'''

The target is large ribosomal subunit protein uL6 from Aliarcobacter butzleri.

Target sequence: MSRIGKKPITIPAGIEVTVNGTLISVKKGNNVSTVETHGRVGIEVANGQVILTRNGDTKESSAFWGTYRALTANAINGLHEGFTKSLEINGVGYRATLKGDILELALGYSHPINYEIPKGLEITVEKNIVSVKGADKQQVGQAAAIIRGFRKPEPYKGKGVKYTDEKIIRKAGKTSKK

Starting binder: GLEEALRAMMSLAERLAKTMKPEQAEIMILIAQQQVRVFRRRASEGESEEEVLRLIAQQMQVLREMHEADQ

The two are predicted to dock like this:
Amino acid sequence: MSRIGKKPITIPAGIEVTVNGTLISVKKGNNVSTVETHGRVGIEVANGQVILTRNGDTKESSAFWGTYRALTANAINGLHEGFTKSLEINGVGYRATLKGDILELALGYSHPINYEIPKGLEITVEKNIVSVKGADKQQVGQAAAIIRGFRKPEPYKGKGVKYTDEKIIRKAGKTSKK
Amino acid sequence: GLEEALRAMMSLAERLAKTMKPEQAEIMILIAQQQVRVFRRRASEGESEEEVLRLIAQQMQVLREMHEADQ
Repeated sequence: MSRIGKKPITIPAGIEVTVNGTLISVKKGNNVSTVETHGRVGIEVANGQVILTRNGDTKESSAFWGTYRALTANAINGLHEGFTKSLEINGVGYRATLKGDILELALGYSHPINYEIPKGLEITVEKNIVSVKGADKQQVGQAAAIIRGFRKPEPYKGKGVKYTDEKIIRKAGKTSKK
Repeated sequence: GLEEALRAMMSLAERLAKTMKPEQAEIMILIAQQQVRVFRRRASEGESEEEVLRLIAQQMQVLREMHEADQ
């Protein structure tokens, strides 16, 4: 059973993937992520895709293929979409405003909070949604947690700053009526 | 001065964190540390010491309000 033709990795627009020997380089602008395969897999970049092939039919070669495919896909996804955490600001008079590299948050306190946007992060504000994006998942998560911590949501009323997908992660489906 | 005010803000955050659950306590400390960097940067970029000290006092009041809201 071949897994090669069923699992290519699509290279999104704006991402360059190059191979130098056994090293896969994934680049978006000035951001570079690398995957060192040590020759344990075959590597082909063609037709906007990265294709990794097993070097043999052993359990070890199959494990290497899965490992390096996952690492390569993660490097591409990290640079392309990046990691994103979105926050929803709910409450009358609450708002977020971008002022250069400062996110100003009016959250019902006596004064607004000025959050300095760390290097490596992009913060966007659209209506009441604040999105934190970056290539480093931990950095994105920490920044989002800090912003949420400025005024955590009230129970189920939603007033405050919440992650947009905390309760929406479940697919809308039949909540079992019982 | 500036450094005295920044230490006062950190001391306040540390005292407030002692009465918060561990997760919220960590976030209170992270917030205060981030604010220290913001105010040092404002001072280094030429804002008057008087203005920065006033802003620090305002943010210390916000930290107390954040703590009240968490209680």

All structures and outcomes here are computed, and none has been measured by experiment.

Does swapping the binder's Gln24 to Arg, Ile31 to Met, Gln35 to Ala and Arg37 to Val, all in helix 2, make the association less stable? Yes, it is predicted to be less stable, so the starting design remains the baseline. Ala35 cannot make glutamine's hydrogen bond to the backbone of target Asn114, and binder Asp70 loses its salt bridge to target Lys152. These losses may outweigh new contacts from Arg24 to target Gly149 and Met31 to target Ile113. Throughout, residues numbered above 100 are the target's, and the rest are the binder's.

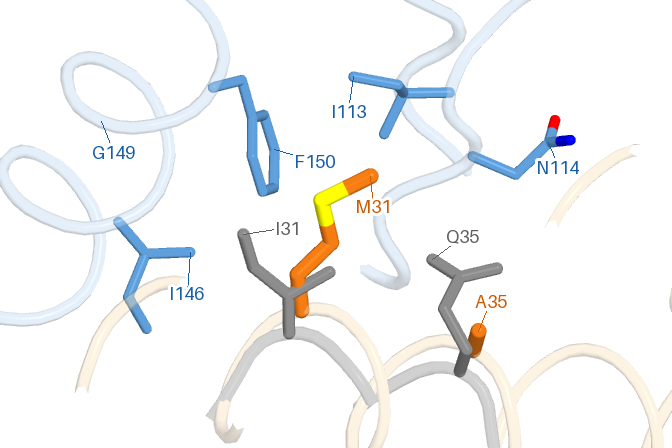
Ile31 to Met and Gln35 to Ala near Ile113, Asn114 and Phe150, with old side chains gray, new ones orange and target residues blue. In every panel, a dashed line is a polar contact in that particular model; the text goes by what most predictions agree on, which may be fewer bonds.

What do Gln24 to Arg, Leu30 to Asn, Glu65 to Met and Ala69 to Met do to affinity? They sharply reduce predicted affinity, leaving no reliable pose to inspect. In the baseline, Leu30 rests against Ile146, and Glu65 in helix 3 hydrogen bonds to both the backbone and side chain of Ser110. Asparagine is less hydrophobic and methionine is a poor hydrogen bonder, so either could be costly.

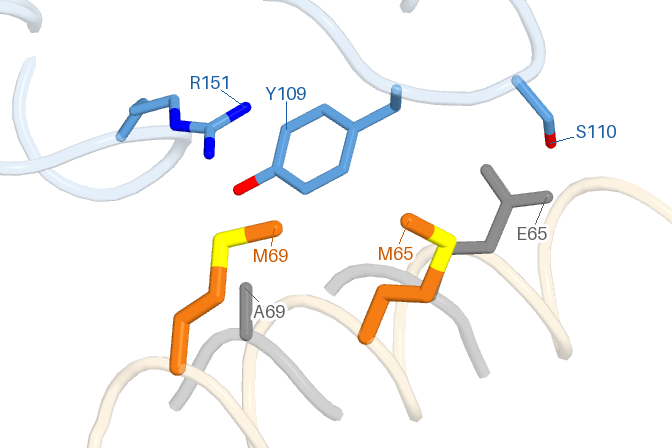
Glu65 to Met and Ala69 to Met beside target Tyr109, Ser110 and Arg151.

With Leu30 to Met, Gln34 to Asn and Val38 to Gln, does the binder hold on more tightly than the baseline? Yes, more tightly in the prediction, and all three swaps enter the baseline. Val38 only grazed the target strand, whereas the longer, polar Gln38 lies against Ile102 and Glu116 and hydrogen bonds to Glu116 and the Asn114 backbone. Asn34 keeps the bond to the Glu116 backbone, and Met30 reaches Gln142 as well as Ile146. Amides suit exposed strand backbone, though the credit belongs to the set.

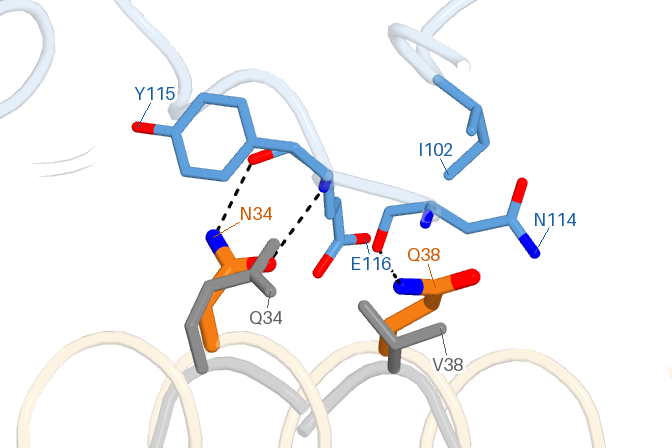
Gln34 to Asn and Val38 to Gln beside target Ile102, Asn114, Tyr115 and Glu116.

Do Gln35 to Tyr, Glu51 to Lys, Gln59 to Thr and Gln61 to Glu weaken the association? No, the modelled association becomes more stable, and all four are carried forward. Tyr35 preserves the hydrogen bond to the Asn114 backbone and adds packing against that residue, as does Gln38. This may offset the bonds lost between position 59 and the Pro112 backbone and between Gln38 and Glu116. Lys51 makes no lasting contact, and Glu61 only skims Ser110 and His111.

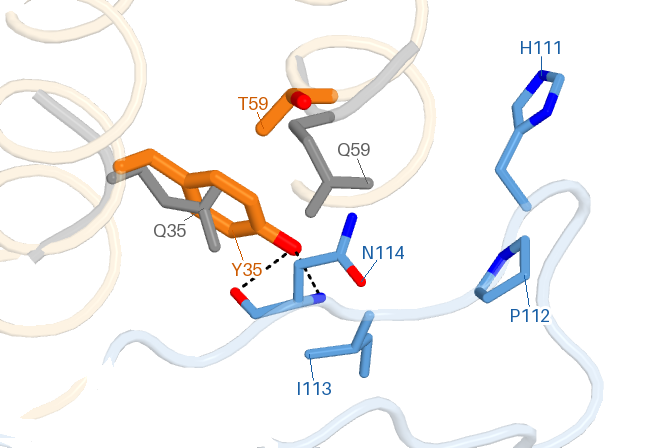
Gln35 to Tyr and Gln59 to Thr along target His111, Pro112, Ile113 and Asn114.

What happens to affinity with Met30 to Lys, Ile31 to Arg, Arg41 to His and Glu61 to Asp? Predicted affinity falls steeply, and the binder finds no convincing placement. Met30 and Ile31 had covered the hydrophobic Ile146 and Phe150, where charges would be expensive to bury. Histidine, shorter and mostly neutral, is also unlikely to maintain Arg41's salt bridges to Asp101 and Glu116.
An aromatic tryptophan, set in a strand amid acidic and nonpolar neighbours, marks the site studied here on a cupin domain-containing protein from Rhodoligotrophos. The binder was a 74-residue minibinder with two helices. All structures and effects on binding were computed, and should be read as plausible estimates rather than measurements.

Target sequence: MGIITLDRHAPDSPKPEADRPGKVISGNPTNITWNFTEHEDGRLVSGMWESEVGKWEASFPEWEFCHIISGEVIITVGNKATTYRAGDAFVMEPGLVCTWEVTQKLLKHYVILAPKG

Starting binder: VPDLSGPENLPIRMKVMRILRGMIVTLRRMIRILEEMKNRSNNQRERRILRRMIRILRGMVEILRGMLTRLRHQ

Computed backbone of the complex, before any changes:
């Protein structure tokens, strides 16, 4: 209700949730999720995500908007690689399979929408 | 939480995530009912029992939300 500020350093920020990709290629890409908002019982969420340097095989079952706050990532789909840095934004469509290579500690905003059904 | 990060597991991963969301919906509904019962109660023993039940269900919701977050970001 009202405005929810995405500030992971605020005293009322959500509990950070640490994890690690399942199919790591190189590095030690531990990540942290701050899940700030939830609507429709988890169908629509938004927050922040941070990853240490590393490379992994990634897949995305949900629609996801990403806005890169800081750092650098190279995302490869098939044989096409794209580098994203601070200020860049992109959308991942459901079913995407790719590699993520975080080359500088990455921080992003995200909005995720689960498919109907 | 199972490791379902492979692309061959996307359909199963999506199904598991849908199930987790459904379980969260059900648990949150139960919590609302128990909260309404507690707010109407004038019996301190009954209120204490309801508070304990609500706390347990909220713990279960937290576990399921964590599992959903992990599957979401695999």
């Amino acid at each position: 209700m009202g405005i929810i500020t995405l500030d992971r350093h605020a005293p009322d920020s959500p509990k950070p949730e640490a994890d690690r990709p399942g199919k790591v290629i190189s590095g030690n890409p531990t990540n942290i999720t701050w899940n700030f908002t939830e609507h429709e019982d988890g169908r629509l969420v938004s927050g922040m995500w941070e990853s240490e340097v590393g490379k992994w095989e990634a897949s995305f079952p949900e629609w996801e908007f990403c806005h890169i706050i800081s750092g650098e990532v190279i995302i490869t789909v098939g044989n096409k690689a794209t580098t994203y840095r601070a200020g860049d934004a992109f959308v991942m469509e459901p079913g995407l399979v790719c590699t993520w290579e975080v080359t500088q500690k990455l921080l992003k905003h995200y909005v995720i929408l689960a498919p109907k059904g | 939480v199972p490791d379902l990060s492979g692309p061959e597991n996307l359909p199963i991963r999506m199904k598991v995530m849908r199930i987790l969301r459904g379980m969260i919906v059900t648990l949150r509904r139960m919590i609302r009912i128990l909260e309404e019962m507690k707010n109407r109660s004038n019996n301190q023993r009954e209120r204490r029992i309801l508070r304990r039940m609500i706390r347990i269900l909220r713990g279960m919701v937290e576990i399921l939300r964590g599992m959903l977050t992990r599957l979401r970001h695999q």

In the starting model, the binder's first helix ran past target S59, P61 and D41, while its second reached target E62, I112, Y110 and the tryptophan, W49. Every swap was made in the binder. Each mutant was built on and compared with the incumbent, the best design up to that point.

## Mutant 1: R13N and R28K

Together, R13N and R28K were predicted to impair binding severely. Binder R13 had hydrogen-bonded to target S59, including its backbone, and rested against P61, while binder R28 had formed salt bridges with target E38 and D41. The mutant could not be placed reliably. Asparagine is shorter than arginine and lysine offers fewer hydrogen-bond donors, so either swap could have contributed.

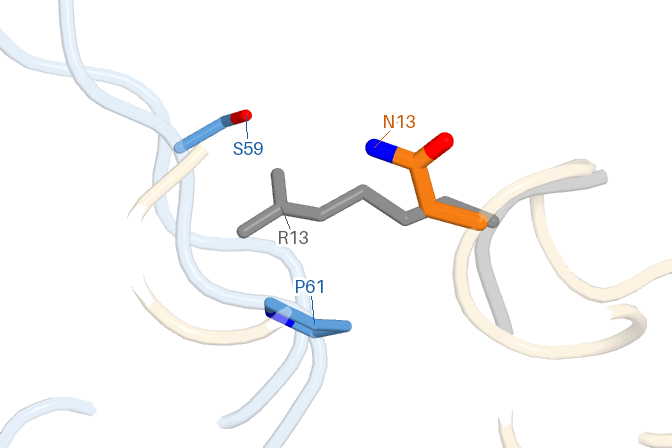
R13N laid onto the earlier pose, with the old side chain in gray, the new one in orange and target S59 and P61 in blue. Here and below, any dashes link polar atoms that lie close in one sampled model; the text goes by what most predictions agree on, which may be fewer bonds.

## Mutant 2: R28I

'''

**ACTIVITY**
Among the records above, count the lines that include the word "residues" and state the number by itself.

**EXERCISE SOLUTION**
2